The Desmoinesian Marmaton Group, along the southern portion of the Anadarko Basin in the Granite Wash, comprises over 2,000 feet of stacked tight-sandstones and conglomerates, which host unconventional reservoirs. Uncertainty around facies variability and lateral continuity of these reservoirs represents challenges to accurate reservoir characterization due to laterally restricted submarine fan systems, and mountain-front faulting. This study examines correlations of nine ice-house flooding surfaces in 206 wells to frame fine-scale sequences in the attempt to track facies changes and estimate fault timing and duration. This high-resolution stratigraphic framework comprises a hierarchy of cycles: one 3rd-order, three 4th-order, and eight 5th-order cycles; these were mapped across fault blocks. Mapping at the 5th-order scale documented previously un-published faults and estimated duration of fault movement. Fault movement likely occurred during two separate 5th-order cycles within the stratigraphic framework. Well log trends, calibrated to core descriptions, enabled prediction of depositional environments in uncored wells across the 810-square mile study area.
The Granite Wash is a prominent 10,000-foot-thick hydrocarbon-bearing interval in the southern Anadarko Basin (Texas Panhandle and Southern Oklahoma) and it consists of tens of stacked unconventional reservoirs (Figure 1). Several challenges plague efficient exploitation of these reservoirs including: lateral discontinuities, both depositional and fault related, as well as arkosic sandstone and conglomeratic lithologies that elevate gamma ray responses and complicate petrophysical log models. In other words, when did faulting occur and how did it impact facies distribution and sequence thickness?
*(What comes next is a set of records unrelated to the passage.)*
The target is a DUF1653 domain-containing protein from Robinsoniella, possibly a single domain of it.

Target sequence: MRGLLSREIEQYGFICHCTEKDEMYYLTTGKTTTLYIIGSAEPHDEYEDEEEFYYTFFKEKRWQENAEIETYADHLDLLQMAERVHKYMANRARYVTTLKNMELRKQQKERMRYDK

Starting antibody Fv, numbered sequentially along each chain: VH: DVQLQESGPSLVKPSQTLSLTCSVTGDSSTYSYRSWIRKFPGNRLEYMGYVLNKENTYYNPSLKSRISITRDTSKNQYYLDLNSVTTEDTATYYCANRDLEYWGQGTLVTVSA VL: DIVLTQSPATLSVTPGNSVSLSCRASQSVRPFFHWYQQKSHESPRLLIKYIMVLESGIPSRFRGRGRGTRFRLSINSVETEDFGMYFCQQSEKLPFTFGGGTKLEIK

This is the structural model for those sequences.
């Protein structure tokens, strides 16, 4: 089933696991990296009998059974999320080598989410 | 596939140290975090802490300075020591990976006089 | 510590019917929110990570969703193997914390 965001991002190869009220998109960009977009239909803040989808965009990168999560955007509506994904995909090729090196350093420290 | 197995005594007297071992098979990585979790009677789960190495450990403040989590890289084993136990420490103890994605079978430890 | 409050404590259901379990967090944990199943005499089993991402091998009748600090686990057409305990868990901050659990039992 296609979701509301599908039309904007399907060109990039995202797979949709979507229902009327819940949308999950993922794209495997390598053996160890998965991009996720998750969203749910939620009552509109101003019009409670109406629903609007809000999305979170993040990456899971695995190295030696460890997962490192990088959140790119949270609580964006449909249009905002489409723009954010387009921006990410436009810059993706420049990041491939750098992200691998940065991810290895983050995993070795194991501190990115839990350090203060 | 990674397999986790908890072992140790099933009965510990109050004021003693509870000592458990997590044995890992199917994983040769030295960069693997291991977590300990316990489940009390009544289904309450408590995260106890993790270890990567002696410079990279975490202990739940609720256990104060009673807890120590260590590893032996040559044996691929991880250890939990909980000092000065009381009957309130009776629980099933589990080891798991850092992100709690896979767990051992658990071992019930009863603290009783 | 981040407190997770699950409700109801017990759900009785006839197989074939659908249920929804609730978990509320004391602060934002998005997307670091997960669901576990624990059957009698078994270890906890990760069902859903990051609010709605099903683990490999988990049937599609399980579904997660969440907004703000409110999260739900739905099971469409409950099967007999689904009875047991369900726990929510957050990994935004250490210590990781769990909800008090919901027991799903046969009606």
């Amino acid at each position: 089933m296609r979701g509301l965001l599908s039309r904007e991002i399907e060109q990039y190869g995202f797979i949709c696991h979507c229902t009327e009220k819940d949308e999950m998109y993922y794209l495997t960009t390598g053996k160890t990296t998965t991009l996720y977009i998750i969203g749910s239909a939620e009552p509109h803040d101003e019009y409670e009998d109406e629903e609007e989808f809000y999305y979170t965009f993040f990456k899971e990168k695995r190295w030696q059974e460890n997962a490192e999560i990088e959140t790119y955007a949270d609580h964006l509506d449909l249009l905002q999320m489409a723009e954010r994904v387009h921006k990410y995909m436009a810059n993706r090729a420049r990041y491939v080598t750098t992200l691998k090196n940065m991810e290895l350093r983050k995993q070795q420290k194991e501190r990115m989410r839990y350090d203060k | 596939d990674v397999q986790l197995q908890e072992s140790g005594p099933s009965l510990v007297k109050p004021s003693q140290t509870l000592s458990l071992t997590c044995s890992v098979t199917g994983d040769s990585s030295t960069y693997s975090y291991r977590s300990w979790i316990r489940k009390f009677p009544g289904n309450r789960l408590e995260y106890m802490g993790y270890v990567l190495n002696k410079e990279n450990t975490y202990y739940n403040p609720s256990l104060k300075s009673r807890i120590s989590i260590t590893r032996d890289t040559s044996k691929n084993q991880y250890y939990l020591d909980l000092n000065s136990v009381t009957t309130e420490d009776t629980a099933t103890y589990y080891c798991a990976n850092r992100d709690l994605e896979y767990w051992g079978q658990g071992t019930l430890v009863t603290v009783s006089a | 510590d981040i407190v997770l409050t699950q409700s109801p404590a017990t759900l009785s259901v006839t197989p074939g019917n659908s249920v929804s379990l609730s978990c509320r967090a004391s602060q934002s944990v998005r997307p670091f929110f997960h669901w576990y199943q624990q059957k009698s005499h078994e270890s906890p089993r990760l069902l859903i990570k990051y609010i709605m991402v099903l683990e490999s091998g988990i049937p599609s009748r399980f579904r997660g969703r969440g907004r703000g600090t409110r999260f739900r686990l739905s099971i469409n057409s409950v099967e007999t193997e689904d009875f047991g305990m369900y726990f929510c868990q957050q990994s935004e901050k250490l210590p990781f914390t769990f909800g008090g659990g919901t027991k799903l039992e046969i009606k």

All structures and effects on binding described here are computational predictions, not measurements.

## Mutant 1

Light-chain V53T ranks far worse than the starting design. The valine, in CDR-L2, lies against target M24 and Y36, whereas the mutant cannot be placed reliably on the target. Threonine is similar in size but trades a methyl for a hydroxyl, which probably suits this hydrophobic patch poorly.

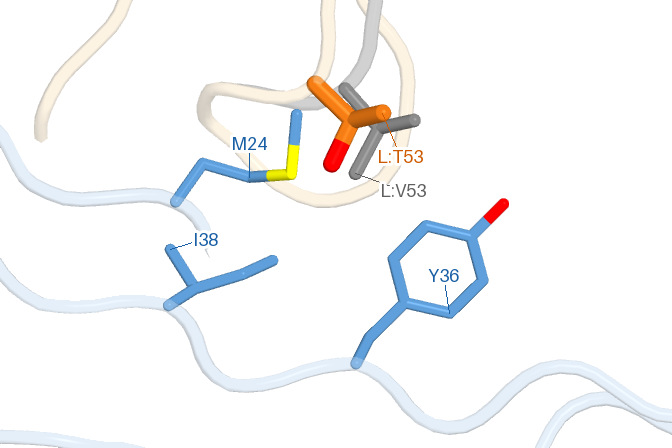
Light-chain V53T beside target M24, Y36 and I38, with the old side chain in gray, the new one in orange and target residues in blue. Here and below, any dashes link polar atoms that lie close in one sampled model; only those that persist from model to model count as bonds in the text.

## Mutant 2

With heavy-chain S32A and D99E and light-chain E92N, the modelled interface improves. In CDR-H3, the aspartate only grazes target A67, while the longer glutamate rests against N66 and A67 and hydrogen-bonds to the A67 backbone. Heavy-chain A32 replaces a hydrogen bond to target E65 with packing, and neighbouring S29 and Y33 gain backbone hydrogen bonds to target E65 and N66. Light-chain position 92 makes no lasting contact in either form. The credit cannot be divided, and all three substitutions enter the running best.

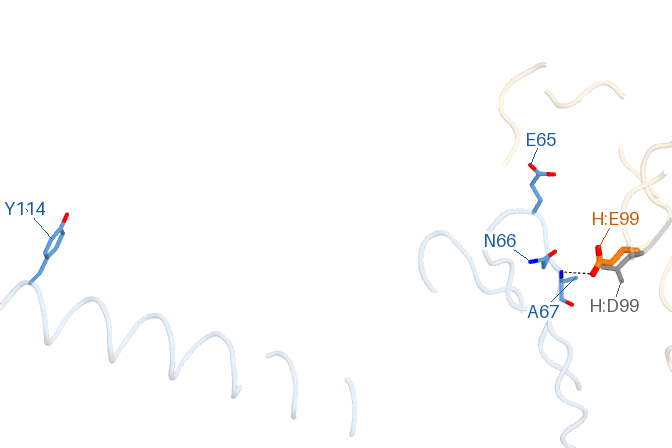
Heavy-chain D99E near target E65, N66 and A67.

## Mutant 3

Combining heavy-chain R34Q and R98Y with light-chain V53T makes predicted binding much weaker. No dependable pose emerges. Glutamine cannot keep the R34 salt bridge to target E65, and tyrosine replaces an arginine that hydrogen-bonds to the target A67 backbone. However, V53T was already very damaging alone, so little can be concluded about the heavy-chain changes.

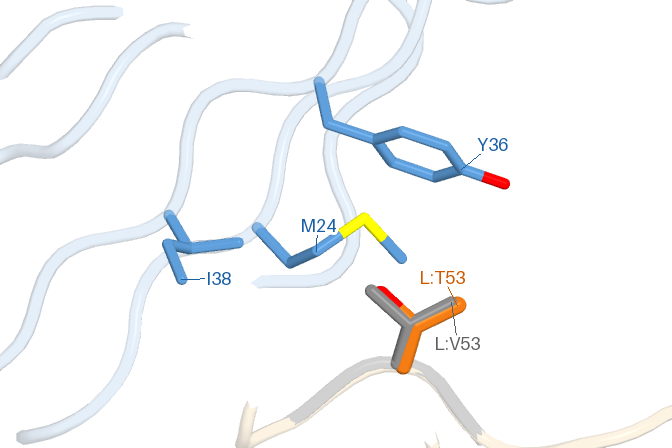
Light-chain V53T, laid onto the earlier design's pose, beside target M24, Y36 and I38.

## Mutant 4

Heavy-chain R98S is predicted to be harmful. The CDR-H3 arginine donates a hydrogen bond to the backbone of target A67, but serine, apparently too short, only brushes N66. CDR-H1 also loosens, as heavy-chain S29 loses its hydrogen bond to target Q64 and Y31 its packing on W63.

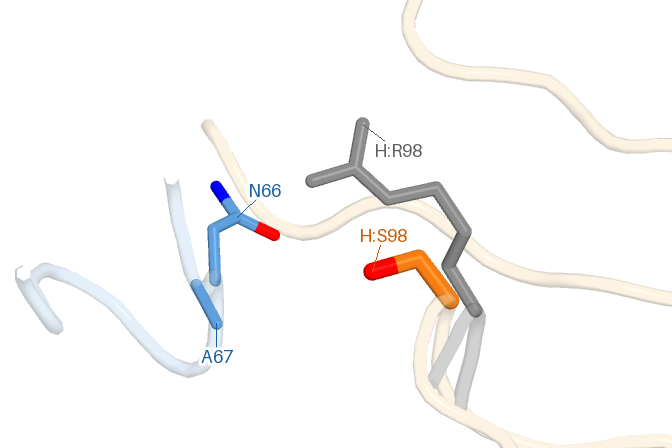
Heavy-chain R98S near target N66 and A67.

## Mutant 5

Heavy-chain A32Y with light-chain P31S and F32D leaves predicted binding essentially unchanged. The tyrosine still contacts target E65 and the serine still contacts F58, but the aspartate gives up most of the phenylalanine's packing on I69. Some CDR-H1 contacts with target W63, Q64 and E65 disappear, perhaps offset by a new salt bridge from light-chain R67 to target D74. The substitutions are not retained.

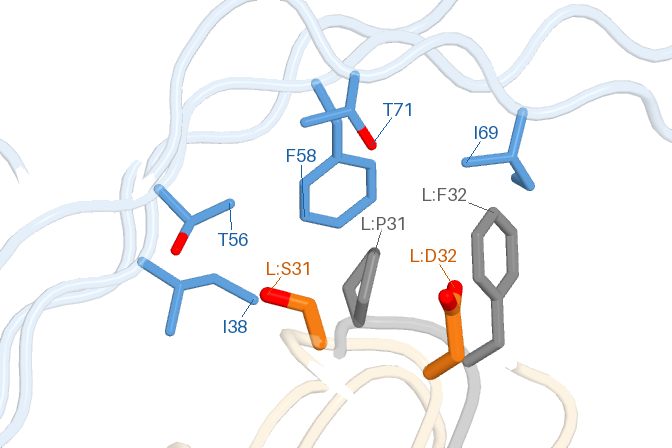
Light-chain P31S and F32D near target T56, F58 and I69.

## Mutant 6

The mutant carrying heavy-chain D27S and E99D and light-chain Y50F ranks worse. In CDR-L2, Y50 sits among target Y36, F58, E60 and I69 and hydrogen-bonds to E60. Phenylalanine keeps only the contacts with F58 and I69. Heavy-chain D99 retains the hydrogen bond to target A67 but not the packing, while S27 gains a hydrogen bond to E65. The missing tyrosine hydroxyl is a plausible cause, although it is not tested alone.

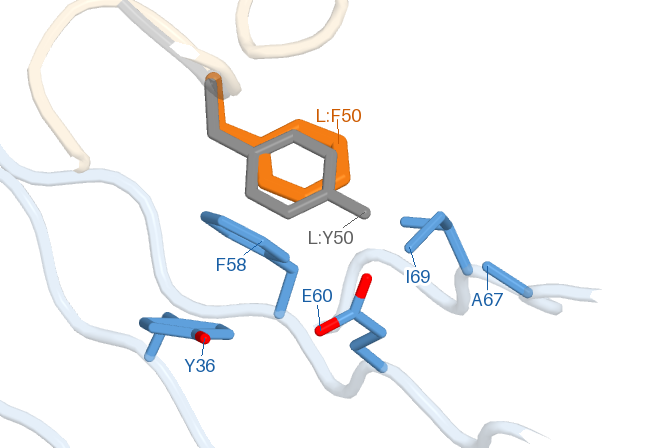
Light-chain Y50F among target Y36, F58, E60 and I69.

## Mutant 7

Assuming faulting was active during deposition of the Marmaton Group, a high-resolution stratigraphic framework constructed across documented fault blocks will highlight fault timing and duration. To better delineate these prolific reservoirs, this study will: (1) interrogate fault timing and duration; (2) calibrate well logs to core descriptions; and (3) construct integrated reservoir-scale depositional element maps.